懷裡的那人抬起頭來,散亂的頭髮裡,浮現出一張惶恐而錯愕的臉,眼眶紅紅的,就連眼睛裡還帶著淚痕。只不過這雙詫異的妙目忽而溢出極其厭惡之色,翻身推開他,站立起身。
吳雪隻覺得奇妙無比,苦笑著爬起身,說道:“發生什麽了?她們呢?”
見吳雪笑了,翎歌忽而抬起手,便是一記耳光,雖然出手不甚沉重,但吳雪卻極為詫異,目瞪口呆道:“你……你這是幹什麽?”
翎歌也不知道為什麽,為什麽突然很厭惡這張笑臉,好似人畜無害,但是城府頗深的臉。而他的眼睛,那雙透露著純稚的鳳眼,既狡黠又純真,被他盯著總有種坐臥難安的感覺。剛才被幻影吳雪戲弄嘲笑的翎歌,好似還沒有從那屈辱之中回過神來。她可從來沒有受過這種侮辱,更何況從前良好的家庭教育的緣故,若是教她自己成為了別人口中的“蕩婦”,只怕她尋死的心都有。她在竭力遏製自己,以極其複雜又矛盾的心緒揮出了一掌,盡管她知道這個吳雪不是那個虛假的吳雪,但是她忽然有一種公報私仇的快感。

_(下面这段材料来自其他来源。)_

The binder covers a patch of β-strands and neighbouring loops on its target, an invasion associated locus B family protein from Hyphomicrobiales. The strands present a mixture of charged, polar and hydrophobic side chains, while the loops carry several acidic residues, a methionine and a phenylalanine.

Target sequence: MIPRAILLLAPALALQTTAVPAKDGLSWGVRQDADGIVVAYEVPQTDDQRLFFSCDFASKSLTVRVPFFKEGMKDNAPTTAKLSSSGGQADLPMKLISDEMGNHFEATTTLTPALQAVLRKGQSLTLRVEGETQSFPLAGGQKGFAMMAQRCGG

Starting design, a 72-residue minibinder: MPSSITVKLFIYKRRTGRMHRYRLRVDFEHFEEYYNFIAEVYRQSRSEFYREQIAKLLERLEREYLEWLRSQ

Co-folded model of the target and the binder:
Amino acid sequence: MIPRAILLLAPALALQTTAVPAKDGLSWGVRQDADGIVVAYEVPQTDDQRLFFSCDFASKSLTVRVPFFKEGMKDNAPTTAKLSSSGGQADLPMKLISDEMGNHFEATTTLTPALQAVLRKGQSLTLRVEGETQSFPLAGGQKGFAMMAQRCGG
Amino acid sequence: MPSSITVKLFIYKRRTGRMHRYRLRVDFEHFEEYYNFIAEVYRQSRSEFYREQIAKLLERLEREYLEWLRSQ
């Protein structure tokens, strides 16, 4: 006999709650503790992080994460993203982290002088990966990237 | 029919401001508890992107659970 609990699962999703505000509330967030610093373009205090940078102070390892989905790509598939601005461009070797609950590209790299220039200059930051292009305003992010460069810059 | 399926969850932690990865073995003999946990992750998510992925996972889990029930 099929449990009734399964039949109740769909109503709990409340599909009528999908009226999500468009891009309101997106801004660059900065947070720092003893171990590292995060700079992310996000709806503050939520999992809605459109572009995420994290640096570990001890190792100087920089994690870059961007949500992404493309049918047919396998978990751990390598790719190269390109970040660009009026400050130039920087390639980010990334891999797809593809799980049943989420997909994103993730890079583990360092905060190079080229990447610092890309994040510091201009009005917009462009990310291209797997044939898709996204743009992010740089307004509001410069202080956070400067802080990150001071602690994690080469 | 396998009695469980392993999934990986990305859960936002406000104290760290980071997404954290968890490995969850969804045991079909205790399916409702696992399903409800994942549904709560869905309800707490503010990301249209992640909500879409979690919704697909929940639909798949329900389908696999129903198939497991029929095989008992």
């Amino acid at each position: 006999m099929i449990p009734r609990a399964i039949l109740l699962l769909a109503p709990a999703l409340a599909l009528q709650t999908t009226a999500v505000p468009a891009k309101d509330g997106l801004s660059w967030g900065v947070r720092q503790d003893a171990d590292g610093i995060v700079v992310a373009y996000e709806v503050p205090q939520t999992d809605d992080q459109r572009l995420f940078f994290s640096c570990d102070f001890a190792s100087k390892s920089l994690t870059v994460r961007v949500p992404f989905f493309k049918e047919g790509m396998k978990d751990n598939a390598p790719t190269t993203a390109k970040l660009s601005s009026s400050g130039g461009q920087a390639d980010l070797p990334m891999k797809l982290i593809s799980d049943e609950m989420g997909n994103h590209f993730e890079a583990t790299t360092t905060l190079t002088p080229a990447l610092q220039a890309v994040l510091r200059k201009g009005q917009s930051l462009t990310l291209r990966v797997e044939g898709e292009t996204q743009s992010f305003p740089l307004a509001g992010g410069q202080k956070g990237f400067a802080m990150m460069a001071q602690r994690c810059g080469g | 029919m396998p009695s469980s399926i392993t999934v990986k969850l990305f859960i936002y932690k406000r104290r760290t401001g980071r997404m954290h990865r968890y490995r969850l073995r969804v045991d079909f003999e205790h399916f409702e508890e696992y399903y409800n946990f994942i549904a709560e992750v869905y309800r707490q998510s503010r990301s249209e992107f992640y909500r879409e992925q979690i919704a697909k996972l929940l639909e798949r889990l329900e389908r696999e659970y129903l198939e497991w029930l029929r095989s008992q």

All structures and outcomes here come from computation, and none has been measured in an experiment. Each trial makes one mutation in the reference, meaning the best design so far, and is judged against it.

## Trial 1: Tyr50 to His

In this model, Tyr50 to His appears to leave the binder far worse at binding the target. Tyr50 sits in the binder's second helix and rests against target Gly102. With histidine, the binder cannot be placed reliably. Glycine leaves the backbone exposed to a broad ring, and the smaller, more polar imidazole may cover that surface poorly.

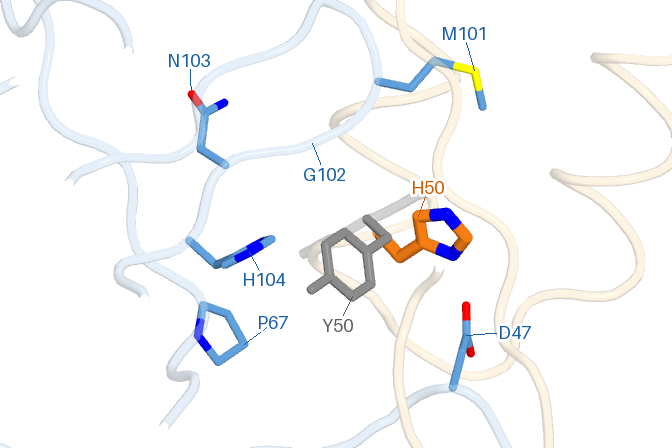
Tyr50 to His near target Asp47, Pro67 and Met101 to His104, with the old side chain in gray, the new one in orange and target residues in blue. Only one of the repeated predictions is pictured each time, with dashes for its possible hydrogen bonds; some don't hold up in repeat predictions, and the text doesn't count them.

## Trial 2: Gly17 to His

翎歌臉上露出快意,盡管她知道自己只不過是在無理取鬧,也還是有種報復戲弄的快感,冷冷道:“你跑到哪去了?”
吳雪說道:“我恐怕中了一種很厲害的幻術,以至於難以分辨真假……”
翎歌說道:“哦,那種幻術我們已經討論過了,是黑月白狐獨有的化象神之術。”
吳雪聞言一愣,苦笑道:“黑月白狐?化象神之術?”
他可是還記得這個黑月白狐,之前在臨江城面對塗巫舍之際,從天都來的小少爺宇文泰跟他說起過這個神秘女大盜的傳說,但是他可沒想到,會在這個地方,以這樣一種方式再一次聽到這個從前名噪一時的魔女的大名。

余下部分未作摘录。